— TASK —
Nothing but the pictures should be dropped when the records are transcribed word for word.

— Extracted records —

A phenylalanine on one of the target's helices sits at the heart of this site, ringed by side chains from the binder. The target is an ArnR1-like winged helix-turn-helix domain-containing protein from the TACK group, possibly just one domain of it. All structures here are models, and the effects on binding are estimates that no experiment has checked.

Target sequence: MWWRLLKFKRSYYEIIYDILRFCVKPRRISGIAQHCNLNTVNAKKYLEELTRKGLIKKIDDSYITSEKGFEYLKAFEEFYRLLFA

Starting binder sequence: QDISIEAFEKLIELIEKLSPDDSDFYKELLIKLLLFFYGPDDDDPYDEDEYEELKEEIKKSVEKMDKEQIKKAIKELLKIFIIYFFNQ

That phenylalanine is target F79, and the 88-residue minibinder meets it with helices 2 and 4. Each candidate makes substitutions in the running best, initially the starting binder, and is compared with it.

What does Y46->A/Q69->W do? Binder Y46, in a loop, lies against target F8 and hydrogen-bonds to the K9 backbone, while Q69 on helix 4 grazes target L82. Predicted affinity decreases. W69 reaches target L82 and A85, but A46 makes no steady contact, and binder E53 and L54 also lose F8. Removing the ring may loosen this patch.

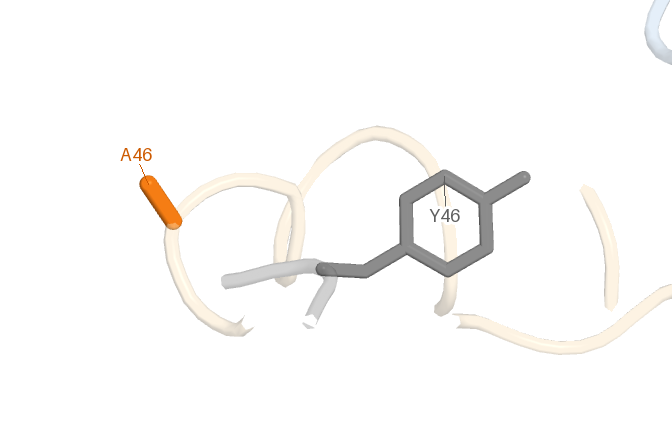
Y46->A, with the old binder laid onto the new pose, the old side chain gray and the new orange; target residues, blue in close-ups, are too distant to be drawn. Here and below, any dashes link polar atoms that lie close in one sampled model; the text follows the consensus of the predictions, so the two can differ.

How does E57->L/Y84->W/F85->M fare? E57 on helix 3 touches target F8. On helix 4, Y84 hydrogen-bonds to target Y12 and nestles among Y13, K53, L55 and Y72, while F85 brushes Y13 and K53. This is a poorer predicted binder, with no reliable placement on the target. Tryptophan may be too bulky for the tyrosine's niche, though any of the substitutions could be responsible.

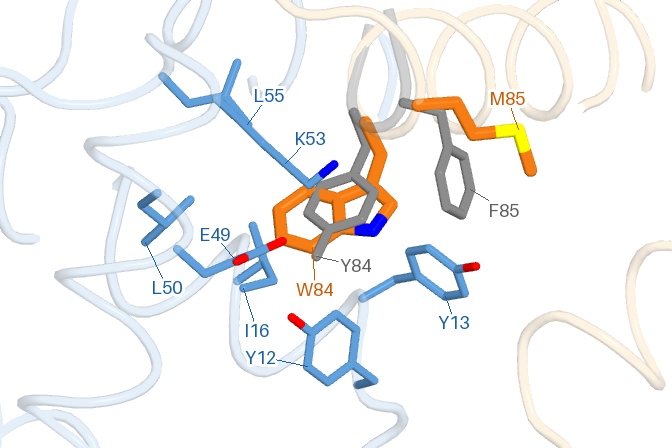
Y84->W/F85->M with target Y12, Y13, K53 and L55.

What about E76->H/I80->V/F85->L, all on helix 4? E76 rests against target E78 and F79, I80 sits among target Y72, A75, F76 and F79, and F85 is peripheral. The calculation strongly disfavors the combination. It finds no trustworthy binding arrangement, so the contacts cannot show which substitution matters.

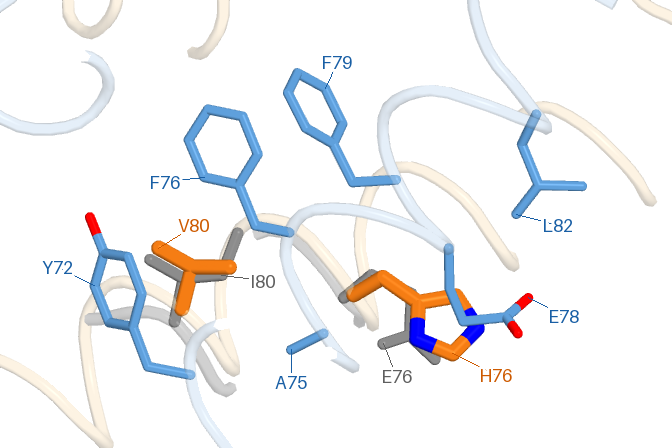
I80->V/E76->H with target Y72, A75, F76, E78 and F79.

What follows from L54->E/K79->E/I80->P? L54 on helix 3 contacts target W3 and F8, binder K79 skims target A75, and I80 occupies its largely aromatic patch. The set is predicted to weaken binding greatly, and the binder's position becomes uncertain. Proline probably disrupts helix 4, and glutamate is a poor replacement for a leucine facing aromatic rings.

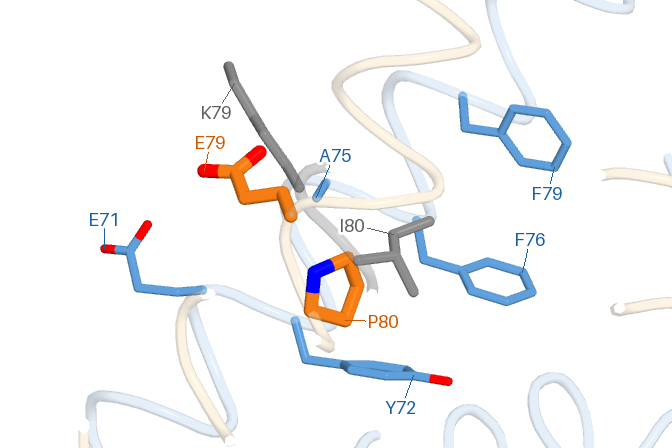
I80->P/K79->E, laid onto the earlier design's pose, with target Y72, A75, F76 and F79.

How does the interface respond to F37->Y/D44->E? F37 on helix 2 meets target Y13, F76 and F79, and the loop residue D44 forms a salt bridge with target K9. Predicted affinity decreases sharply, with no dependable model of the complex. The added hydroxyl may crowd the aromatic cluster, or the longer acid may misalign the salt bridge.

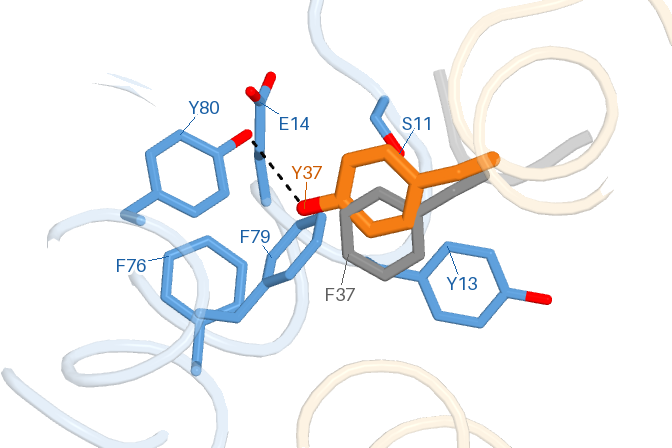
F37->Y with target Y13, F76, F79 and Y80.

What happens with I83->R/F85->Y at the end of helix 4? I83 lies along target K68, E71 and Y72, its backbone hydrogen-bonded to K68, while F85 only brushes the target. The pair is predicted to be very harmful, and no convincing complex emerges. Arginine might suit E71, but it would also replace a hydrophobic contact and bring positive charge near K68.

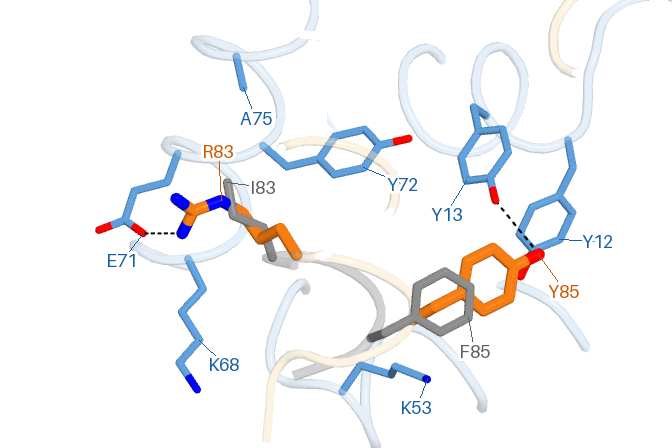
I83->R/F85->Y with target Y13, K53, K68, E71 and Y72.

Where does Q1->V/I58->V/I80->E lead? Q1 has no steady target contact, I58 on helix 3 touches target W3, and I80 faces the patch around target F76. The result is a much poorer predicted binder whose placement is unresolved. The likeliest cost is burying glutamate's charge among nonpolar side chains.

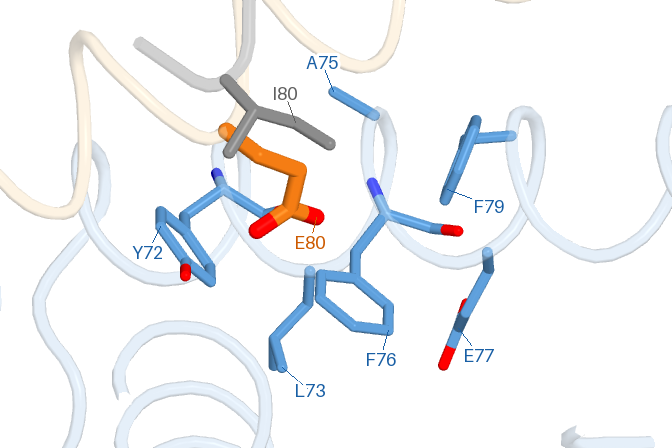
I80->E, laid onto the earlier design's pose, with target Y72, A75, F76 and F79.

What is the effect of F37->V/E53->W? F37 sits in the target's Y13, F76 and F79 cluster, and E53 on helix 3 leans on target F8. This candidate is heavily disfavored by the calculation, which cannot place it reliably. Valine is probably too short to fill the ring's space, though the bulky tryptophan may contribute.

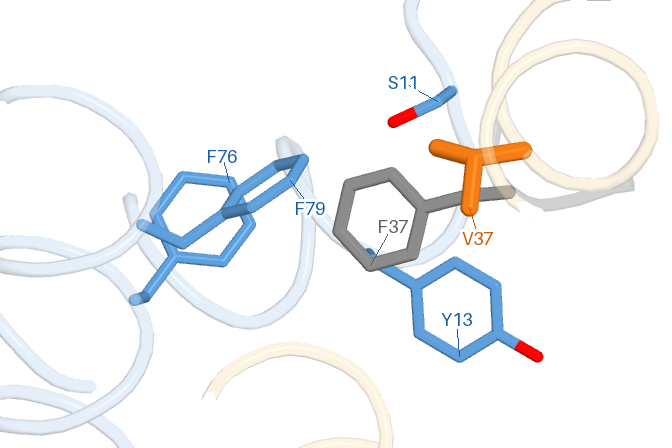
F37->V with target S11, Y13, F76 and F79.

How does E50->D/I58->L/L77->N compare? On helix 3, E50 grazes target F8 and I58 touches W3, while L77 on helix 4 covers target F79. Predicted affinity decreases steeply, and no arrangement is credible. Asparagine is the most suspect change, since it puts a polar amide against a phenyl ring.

— TASK RESULT —
A phenylalanine on one of the target's helices sits at the heart of this site, ringed by side chains from the binder. The target is an ArnR1-like winged helix-turn-helix domain-containing protein from the TACK group, possibly just one domain of it. All structures here are models, and the effects on binding are estimates that no experiment has checked.

Target sequence: MWWRLLKFKRSYYEIIYDILRFCVKPRRISGIAQHCNLNTVNAKKYLEELTRKGLIKKIDDSYITSEKGFEYLKAFEEFYRLLFA

Starting binder sequence: QDISIEAFEKLIELIEKLSPDDSDFYKELLIKLLLFFYGPDDDDPYDEDEYEELKEEIKKSVEKMDKEQIKKAIKELLKIFIIYFFNQ

That phenylalanine is target F79, and the 88-residue minibinder meets it with helices 2 and 4. Each candidate makes substitutions in the running best, initially the starting binder, and is compared with it.

What does Y46->A/Q69->W do? Binder Y46, in a loop, lies against target F8 and hydrogen-bonds to the K9 backbone, while Q69 on helix 4 grazes target L82. Predicted affinity decreases. W69 reaches target L82 and A85, but A46 makes no steady contact, and binder E53 and L54 also lose F8. Removing the ring may loosen this patch.

Y46->A, with the old binder laid onto the new pose, the old side chain gray and the new orange; target residues, blue in close-ups, are too distant to be drawn. Here and below, any dashes link polar atoms that lie close in one sampled model; the text follows the consensus of the predictions, so the two can differ.

How does E57->L/Y84->W/F85->M fare? E57 on helix 3 touches target F8. On helix 4, Y84 hydrogen-bonds to target Y12 and nestles among Y13, K53, L55 and Y72, while F85 brushes Y13 and K53. This is a poorer predicted binder, with no reliable placement on the target. Tryptophan may be too bulky for the tyrosine's niche, though any of the substitutions could be responsible.

Y84->W/F85->M with target Y12, Y13, K53 and L55.

What about E76->H/I80->V/F85->L, all on helix 4? E76 rests against target E78 and F79, I80 sits among target Y72, A75, F76 and F79, and F85 is peripheral. The calculation strongly disfavors the combination. It finds no trustworthy binding arrangement, so the contacts cannot show which substitution matters.

I80->V/E76->H with target Y72, A75, F76, E78 and F79.

What follows from L54->E/K79->E/I80->P? L54 on helix 3 contacts target W3 and F8, binder K79 skims target A75, and I80 occupies its largely aromatic patch. The set is predicted to weaken binding greatly, and the binder's position becomes uncertain. Proline probably disrupts helix 4, and glutamate is a poor replacement for a leucine facing aromatic rings.

I80->P/K79->E, laid onto the earlier design's pose, with target Y72, A75, F76 and F79.

How does the interface respond to F37->Y/D44->E? F37 on helix 2 meets target Y13, F76 and F79, and the loop residue D44 forms a salt bridge with target K9. Predicted affinity decreases sharply, with no dependable model of the complex. The added hydroxyl may crowd the aromatic cluster, or the longer acid may misalign the salt bridge.

F37->Y with target Y13, F76, F79 and Y80.

What happens with I83->R/F85->Y at the end of helix 4? I83 lies along target K68, E71 and Y72, its backbone hydrogen-bonded to K68, while F85 only brushes the target. The pair is predicted to be very harmful, and no convincing complex emerges. Arginine might suit E71, but it would also replace a hydrophobic contact and bring positive charge near K68.

I83->R/F85->Y with target Y13, K53, K68, E71 and Y72.

Where does Q1->V/I58->V/I80->E lead? Q1 has no steady target contact, I58 on helix 3 touches target W3, and I80 faces the patch around target F76. The result is a much poorer predicted binder whose placement is unresolved. The likeliest cost is burying glutamate's charge among nonpolar side chains.

I80->E, laid onto the earlier design's pose, with target Y72, A75, F76 and F79.

What is the effect of F37->V/E53->W? F37 sits in the target's Y13, F76 and F79 cluster, and E53 on helix 3 leans on target F8. This candidate is heavily disfavored by the calculation, which cannot place it reliably. Valine is probably too short to fill the ring's space, though the bulky tryptophan may contribute.

F37->V with target S11, Y13, F76 and F79.

How does E50->D/I58->L/L77->N compare? On helix 3, E50 grazes target F8 and I58 touches W3, while L77 on helix 4 covers target F79. Predicted affinity decreases steeply, and no arrangement is credible. Asparagine is the most suspect change, since it puts a polar amide against a phenyl ring.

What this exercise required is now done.